### [Exercise instructions]
Report each line of the data below in which "model" appears.

(Records drawn from a dataset)

★ ★ ★ ★

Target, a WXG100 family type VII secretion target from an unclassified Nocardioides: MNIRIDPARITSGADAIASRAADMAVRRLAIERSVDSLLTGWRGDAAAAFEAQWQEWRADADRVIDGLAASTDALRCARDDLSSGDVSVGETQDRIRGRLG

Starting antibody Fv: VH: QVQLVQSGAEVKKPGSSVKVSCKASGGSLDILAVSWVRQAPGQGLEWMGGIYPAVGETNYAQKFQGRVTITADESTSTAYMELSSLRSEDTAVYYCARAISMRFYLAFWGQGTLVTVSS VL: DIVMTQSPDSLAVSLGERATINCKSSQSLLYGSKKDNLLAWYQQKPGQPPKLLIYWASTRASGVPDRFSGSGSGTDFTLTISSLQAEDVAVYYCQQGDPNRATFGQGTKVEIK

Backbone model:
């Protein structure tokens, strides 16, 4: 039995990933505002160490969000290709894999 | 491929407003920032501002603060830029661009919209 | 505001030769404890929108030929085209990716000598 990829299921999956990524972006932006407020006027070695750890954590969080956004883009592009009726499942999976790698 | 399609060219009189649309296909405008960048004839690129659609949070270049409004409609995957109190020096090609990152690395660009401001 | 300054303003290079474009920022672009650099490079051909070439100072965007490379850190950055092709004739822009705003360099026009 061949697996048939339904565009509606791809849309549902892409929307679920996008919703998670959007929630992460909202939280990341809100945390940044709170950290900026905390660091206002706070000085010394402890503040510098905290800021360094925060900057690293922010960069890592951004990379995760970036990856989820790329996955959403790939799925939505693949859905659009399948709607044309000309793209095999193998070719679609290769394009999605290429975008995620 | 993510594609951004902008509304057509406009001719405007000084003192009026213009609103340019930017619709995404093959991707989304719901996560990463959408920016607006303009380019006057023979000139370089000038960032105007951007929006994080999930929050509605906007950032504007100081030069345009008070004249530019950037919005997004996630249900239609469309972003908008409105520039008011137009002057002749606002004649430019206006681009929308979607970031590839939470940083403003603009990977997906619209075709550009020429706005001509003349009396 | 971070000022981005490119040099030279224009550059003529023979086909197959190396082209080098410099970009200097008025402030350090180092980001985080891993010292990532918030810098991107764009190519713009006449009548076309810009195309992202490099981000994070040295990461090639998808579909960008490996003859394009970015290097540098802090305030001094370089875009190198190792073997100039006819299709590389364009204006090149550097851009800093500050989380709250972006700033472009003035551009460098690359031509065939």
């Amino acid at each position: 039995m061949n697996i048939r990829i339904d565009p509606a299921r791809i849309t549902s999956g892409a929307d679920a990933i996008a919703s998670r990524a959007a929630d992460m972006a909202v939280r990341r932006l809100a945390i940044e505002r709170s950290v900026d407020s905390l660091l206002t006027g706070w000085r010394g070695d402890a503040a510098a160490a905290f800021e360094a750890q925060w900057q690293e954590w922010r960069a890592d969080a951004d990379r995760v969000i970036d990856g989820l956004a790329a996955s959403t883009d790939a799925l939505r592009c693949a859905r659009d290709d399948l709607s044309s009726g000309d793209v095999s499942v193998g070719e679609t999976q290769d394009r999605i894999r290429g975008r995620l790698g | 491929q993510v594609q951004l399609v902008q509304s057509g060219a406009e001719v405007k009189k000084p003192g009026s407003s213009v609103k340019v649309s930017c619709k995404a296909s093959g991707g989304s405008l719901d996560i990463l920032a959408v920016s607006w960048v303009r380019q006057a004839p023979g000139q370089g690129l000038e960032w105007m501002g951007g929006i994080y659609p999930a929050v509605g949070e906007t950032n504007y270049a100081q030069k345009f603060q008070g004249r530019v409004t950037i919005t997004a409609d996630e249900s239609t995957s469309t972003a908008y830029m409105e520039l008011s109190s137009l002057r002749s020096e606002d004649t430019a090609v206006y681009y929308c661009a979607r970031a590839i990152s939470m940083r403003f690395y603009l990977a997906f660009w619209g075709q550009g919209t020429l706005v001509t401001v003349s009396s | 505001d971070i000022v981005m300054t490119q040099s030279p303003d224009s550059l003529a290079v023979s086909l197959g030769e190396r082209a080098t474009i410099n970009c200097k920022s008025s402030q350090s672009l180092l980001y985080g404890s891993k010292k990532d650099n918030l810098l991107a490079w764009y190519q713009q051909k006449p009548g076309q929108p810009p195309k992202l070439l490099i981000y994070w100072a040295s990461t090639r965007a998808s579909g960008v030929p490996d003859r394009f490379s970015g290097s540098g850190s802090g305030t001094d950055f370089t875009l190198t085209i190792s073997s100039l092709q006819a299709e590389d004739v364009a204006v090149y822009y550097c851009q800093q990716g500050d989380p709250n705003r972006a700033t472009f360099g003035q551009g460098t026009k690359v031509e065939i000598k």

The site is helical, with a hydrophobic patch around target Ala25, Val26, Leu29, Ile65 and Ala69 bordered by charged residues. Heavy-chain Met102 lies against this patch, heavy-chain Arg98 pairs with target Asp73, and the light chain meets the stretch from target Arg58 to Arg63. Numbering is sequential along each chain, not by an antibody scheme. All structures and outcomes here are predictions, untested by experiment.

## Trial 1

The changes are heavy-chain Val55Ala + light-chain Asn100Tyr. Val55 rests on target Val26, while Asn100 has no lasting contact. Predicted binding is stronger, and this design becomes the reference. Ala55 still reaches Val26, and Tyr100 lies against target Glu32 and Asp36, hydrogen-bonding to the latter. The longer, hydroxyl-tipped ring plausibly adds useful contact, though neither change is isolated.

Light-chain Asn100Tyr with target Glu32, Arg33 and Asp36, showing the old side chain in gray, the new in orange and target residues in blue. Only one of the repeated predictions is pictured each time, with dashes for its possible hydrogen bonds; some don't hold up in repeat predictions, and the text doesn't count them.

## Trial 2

★ ★ ★ ★

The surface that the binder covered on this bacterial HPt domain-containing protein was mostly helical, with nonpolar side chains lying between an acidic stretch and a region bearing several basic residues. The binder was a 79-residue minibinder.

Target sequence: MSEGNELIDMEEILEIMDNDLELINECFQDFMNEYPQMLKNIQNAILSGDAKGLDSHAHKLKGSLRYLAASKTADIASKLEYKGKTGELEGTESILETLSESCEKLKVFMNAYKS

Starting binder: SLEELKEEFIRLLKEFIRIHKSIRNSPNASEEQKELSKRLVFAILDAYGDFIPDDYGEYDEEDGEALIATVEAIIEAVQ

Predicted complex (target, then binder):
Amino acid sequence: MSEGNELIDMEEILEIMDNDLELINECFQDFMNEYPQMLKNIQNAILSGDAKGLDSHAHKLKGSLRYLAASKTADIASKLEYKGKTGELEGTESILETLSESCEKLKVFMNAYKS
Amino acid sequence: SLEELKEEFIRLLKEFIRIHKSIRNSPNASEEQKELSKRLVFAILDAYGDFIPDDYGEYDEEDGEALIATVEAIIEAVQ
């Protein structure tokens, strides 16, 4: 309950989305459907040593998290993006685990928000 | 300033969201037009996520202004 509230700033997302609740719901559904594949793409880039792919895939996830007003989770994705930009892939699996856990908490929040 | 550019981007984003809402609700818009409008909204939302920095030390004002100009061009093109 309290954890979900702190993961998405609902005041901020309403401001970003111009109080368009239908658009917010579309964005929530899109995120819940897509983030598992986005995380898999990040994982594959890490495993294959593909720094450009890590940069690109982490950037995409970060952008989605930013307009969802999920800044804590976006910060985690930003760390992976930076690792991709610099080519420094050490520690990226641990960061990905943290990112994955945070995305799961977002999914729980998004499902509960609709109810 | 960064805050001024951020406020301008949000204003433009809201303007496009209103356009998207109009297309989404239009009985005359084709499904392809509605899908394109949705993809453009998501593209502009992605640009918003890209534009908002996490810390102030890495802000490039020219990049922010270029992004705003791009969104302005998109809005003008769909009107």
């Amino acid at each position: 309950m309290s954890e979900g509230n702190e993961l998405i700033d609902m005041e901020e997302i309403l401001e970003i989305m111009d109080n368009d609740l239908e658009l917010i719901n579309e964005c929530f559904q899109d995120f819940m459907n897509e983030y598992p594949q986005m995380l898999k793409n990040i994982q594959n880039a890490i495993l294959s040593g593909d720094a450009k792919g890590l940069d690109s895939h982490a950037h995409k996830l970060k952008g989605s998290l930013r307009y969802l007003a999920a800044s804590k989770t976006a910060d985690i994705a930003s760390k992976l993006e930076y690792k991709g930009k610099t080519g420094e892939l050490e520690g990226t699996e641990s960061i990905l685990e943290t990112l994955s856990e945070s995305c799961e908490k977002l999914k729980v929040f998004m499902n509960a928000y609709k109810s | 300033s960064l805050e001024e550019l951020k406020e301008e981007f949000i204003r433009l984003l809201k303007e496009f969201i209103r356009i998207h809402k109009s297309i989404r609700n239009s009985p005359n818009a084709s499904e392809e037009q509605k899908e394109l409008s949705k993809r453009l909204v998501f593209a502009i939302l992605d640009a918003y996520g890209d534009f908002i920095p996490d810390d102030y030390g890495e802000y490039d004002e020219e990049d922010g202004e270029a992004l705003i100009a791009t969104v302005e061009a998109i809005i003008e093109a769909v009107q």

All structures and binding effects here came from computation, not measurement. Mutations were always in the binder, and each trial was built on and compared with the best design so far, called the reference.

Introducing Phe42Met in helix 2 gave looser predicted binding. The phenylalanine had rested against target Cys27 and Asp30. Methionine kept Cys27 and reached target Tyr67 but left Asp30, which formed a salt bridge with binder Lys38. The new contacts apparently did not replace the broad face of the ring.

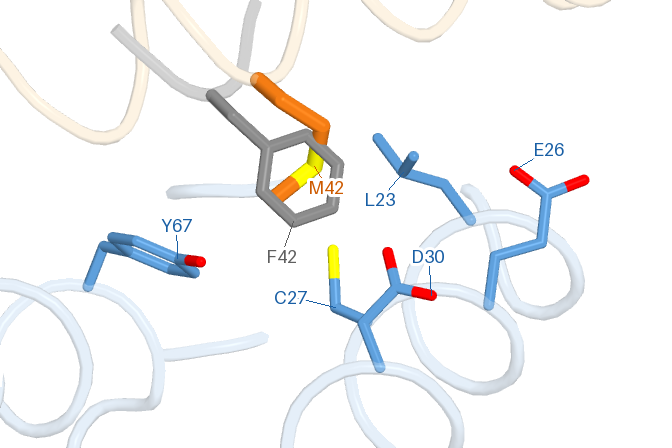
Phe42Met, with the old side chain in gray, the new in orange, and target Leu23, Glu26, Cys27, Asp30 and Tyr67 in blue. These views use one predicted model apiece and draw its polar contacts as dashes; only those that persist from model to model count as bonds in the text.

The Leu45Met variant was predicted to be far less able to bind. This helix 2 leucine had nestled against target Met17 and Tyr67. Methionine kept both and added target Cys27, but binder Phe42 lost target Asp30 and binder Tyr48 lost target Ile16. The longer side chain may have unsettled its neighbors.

★ ★ ★ ★

### [Exercise response]
Backbone model:
Phe42Met, with the old side chain in gray, the new in orange, and target Leu23, Glu26, Cys27, Asp30 and Tyr67 in blue. These views use one predicted model apiece and draw its polar contacts as dashes; only those that persist from model to model count as bonds in the text.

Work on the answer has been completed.